Does it cleanly integrate with your broader technology stack? Does the tool have dedicated integrations with the tooling you already use? Can you automatically deploy more containers when response times suffer? Will it stream log entries to your centralized log management tool? Does it have a REST API or support open standards, such as SNMP, that allow you to roll your own integrations?
Does it integrate alerts and notifications with your existing tools? Your monitoring tools should enable people to take timely action when manual intervention is needed. Does it support alerting directly or does it integrate with your existing notification tools?
Do its reporting capabilities integrate with your analytics tooling Monitoring dashboards are excellent as a dedicated space but many organizations have established reporting and analytics tools. Does the tooling you’re evaluating integrate with your organization’s chosen analytics platform?

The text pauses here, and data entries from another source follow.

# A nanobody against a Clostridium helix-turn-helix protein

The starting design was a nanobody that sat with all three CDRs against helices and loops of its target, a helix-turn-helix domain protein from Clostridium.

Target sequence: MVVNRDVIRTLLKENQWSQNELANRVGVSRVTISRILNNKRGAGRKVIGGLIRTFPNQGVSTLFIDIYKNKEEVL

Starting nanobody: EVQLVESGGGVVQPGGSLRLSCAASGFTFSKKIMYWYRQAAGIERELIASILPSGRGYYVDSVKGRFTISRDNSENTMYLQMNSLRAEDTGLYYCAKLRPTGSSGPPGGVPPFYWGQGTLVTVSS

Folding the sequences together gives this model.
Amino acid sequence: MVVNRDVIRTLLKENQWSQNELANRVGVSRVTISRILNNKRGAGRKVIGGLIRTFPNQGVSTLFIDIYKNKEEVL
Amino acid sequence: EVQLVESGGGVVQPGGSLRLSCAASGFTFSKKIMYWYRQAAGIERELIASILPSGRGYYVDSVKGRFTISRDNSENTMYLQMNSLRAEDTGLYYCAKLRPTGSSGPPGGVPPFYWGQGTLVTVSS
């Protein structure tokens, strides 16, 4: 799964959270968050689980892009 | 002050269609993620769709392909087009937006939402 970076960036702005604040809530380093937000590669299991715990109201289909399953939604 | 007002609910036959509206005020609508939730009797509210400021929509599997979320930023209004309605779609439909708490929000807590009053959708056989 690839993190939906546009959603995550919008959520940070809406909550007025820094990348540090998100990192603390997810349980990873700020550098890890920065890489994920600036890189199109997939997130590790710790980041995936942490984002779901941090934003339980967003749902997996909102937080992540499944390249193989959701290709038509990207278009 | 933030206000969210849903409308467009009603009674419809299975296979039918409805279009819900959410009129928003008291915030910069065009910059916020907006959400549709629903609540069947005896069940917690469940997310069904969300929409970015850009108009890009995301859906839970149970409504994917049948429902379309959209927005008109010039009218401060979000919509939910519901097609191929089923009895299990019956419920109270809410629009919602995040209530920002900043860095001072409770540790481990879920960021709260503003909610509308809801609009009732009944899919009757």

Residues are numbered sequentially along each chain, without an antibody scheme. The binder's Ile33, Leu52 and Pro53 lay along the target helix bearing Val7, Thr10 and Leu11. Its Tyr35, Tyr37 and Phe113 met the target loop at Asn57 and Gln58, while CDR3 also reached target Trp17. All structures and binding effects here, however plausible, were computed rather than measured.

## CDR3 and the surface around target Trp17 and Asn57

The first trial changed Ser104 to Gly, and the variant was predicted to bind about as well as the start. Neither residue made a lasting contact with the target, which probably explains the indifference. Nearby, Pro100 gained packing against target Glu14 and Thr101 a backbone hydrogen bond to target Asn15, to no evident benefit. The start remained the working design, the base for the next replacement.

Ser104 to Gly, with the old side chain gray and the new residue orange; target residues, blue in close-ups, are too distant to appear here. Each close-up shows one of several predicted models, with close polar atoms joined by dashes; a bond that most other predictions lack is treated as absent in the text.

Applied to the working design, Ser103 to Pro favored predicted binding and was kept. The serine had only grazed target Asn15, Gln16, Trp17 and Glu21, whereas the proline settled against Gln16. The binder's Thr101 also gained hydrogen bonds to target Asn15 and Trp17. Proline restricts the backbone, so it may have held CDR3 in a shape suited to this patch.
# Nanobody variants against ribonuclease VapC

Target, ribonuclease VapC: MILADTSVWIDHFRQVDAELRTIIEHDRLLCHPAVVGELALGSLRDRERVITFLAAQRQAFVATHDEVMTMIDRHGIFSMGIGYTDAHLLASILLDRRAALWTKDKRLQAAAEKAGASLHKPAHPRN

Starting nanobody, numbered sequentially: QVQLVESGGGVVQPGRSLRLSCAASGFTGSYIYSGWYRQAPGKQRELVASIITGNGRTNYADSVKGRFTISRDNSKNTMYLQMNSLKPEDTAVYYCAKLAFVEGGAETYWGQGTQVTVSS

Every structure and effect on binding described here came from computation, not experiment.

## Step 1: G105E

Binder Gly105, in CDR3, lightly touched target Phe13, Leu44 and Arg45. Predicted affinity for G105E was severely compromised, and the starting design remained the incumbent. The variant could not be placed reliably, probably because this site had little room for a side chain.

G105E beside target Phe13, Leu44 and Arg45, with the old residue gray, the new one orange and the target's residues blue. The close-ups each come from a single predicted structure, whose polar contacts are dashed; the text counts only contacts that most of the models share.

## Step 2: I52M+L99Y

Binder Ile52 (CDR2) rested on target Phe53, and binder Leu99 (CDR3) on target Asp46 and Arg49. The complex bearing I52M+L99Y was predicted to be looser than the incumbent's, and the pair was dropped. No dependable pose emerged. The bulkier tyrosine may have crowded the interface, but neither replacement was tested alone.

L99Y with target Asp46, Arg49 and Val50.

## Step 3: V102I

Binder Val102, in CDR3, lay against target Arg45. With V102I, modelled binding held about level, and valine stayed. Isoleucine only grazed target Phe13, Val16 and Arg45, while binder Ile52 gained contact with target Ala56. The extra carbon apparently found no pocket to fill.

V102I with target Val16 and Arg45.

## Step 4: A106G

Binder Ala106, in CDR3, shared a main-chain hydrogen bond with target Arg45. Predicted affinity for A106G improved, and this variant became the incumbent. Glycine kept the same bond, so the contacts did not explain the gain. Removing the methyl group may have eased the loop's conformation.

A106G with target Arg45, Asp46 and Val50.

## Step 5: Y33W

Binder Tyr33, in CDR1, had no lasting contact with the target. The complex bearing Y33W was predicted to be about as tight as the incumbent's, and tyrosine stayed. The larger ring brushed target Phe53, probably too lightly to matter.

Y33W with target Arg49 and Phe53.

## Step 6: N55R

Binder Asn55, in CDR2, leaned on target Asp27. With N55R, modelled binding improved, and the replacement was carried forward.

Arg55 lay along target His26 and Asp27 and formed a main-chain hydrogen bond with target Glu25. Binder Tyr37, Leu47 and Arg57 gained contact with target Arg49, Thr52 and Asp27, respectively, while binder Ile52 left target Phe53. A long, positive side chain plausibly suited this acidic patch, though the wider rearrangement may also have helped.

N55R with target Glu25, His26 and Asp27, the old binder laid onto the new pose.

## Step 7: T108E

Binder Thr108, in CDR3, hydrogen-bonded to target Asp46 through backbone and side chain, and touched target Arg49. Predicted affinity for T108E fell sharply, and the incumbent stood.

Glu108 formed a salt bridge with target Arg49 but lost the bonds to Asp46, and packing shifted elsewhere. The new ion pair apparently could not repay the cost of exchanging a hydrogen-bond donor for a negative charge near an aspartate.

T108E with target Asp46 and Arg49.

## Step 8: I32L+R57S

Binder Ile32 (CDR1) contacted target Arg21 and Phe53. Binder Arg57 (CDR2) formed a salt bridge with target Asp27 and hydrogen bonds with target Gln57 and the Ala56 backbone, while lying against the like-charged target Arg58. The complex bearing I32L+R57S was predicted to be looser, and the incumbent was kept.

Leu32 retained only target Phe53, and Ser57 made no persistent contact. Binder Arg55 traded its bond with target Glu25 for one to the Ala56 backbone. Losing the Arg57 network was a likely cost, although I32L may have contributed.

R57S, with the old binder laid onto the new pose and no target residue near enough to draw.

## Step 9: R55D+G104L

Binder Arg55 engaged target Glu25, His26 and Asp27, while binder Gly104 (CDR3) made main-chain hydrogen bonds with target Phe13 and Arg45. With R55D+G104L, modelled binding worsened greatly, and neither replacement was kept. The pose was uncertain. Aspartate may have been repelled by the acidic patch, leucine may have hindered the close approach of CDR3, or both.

What types of audit logs does a solution provide? Understanding how your system got to its current state is important, especially when something goes wrong. Audit logs provide an action-by-action record of what happened and which process or person was responsible. This helps both with root cause analysis and can provide a basis for learning where to make system improvements. What types of audit logs do your chosen solutions provide and how do they surface up important information?
What are its data retention storage needs? Monitoring tools generate large amounts of data. That makes it important to understand the ongoing storage needs, or the cloud costs, to keep enough history to be useful without storing data beyond its useful life.
What types of diagnostics does a solution offer? Does the tool alert you to symptoms or does it help diagnose the underlying problem? More comprehensive tools, such as application performance management platforms, will help you understand what’s happening in complex situations such as multiple asynchronous microservices working together.